The damper used in the slab according to the invention is generally smooth, but when a large mutual distance is used in the substructure, the damper has to be stiffened, e.g. by profiling. A particularly good result is obtained if the damper is only 15 transversely profiled in the transverse direction. Alternatively, cross-sectional supports can be used during casting or remaining in the structure, e.g. in connection with a wooden substructure, the sparse board under the damper is economical in many applications. If the distance between the substructure 20 is large, corrugation can be easily obtained in the sheet metal by making the upper surface of the substructure corrugated. If the slab has to work structurally in two directions or if the structure has to be reliably tight, it is advisable to glue or seal the dampers together at 1 suction joint.

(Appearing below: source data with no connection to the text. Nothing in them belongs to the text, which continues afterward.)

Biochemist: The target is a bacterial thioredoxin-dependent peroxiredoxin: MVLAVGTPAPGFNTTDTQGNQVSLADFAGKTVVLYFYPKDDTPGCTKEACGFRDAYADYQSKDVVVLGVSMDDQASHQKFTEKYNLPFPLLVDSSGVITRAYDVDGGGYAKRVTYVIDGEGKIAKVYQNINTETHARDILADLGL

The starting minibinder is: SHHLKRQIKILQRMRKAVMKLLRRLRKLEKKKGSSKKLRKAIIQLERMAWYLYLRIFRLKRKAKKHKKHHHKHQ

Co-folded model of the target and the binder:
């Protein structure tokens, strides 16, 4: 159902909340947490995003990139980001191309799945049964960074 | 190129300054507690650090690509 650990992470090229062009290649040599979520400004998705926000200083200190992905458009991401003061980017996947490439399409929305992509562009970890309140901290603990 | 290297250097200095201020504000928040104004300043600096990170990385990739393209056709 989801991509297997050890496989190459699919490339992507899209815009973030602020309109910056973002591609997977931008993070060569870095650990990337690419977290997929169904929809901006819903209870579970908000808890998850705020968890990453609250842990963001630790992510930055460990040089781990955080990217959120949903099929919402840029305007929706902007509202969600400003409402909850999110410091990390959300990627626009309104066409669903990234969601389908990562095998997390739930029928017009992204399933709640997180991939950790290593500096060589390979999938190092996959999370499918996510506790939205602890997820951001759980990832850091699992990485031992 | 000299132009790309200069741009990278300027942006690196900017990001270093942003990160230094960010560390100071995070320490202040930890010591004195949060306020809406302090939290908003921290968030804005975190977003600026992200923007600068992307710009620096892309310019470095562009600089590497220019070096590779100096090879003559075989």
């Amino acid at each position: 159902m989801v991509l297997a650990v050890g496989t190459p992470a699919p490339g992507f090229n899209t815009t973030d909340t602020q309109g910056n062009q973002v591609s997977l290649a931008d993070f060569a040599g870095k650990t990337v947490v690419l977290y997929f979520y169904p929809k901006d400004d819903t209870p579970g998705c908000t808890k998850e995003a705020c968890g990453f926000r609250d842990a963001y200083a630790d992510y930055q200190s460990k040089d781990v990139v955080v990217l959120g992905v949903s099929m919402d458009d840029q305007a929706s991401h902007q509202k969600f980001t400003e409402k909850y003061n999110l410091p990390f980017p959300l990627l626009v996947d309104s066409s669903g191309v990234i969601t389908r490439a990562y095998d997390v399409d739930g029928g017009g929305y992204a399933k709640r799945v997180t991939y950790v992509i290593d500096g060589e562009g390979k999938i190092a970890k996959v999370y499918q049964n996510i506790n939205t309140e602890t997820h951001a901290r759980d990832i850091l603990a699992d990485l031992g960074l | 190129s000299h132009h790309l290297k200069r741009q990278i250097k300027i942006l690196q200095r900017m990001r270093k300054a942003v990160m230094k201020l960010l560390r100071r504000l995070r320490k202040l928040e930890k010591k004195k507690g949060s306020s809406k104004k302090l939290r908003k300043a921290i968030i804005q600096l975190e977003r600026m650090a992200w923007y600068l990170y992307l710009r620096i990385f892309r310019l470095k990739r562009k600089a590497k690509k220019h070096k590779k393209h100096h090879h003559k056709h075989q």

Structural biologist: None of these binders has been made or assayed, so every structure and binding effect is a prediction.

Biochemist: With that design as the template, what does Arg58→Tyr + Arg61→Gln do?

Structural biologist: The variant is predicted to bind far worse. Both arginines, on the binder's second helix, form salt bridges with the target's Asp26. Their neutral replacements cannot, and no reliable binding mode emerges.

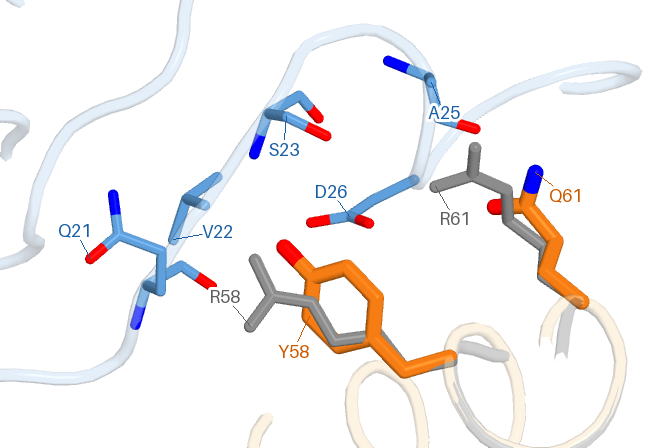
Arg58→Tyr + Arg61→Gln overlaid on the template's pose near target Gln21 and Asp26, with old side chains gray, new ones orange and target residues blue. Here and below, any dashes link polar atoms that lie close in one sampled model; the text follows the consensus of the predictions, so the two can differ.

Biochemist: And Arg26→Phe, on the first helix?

This can be done with adhesives or sealants (or deformable) or the ends of the sheet metal are sealed in the same way as a conventional sheet metal joint, so that the joint edge is turned into the concrete to increase the adhesion.

30

Claims (7)

1. A composite plate formed by part (1) of a casting e.g. betting, a thin akiva (2) e.g. a stllpllt, vav 5 e.d. and a sub-structure (4) which is most preferably beam-shaped, cross-shaped, plate-shaped or a combination thereof, characterized in that the connection with the concrete (1), the plate (2) and the sub-construction (4) is facilitated by a The sub-constructions (4) Severe part of the spiky structure (3), which perforates the plate (2) and extends into the concrete (1). A plate according to claim 1, characterized in that the tags or the corresponding constructions are toothed. 3. A plate according to claim 1 or 2, arranged for a roof structure, characterized in that the concrete (1) and the plate (2) are arranged to partially or completely seal the floor as insulation. 4. A plate according to any of the preceding claims, characterized in that the plate (2) is unprofiled 23. Plate according to claim 4, characterized in that the plate (2) is turned to a shape at the edge of the plate. Plate according to claim 4 or 3, characterized in that separate plate discs (2) are connected to each other by the tag-shaped structure (3) attached to the subcontractor (4).